FORWARD THINKING
Question
Are you living for your future self—or forgetting the one who’s here right now?
My Perspective
In a previous post, I talked about prioritising later (The One Rule). It is a mindset that tells you to act today in service of your future self. That idea is excellent. It’s one of the clearest ways to build a meaningful life: make choices now that your future self will look back on and say, “Thanks for that.”
But here’s the tension:
What about you right now?
What happens when all your life becomes preparation for some later day that never seems to arrive?
This is the tug-of-war we all live in.
One rope is tied to the future. The other is anchored in the now. And the tension between the two is the whole point.

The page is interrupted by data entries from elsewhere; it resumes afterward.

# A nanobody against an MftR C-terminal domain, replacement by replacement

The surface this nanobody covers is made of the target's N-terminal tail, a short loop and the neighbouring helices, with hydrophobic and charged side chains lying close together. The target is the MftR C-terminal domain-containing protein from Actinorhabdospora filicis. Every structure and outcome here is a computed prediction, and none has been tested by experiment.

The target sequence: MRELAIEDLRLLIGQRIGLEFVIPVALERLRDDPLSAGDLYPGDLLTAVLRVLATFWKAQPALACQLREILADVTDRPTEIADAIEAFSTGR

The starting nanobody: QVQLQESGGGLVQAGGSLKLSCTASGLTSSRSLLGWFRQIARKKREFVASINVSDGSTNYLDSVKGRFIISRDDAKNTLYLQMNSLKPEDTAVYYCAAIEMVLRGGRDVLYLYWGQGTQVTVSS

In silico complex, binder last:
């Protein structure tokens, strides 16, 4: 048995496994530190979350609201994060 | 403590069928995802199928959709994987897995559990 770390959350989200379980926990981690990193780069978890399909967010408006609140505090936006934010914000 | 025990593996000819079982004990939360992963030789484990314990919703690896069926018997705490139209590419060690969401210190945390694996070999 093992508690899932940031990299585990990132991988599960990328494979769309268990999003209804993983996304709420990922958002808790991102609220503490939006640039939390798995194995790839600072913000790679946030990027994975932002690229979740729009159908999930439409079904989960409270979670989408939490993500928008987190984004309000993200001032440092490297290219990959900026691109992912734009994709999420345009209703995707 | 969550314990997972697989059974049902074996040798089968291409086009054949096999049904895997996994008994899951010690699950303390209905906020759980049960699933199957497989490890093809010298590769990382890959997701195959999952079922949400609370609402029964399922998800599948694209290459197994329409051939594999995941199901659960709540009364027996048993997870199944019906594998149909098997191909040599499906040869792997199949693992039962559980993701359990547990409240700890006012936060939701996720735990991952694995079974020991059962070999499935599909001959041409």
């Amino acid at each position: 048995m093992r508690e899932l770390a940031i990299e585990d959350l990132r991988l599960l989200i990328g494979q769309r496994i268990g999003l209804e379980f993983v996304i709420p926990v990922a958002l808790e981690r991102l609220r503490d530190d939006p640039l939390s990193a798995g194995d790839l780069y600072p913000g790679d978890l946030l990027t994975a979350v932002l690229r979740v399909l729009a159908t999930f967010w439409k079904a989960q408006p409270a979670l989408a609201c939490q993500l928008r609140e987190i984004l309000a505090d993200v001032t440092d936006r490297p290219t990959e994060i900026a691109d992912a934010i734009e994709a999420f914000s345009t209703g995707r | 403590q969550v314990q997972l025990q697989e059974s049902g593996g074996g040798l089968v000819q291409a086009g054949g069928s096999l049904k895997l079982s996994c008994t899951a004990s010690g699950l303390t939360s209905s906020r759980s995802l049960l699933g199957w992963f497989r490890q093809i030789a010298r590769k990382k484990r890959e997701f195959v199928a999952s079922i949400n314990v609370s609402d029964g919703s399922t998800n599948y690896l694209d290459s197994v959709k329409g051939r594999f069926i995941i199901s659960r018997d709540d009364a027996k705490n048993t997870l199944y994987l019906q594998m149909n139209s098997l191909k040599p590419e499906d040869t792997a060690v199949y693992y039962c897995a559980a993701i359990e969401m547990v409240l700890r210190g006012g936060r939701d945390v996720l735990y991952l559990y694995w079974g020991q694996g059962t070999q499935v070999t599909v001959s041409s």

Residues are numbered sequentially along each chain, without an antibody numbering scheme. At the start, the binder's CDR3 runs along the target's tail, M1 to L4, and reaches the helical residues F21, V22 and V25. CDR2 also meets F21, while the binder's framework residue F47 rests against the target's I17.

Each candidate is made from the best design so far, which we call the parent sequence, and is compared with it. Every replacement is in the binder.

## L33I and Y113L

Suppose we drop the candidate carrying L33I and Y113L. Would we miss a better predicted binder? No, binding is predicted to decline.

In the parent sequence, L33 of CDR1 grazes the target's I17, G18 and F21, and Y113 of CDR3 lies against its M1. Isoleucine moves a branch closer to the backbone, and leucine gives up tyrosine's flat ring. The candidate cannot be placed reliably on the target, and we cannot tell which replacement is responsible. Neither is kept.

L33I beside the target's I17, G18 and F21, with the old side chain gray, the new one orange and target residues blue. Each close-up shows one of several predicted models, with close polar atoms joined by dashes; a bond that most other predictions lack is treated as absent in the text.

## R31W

You’re not meant to find some perfect balance and hold it forever. That’s a myth.
You’re meant to feel the tension and respond to it.
Sometimes that means pulling yourself out of indulgence and saying, “Time to get disciplined.”
Other times, it means letting go of the grind and saying, “I’m allowed to enjoy this.”
The key is not perfect balance; it’s honest correction.
Because the truth is, life moves in waves. We drift. We overcorrect. We sprint. We stall.
And that’s okay, as long as we notice it.
The danger isn’t being off-course.
The danger is staying off-course without realizing it.
If you always delay gratification, you risk never actually experiencing joy. You’ll be chasing a future that keeps moving the finish line.
If you always indulge the moment, you risk waking up one day with no foundation for the life you wanted to build.
The trick is this:
Prioritising later is a gift to your future self.
Enjoying the now is a gift to your present self.
And the healthiest lives aren’t lived on one side—they’re lived in the tension between both.
That tension will stretch you. That’s good. That’s where growth lives.
Knowing yourself helps.
If you’re more cognitive, you may naturally default to the long game and avoid the now.
If you’re more emotionally sensitive, you may remain rooted in the moment and neglect the future.
But neither side is the whole truth. You need both. And chances are, you’ll need to work harder in the direction that feels less natural.
This isn’t a one-time decision.
It’s a continual awareness.
A regular gut-check.
A practice of asking:
Have I been living too much for tomorrow and forgetting today?
Or have I been living too much for today and ignoring tomorrow?
When you hold that tension well, life feels full. Present and purposeful. Grounded and growing.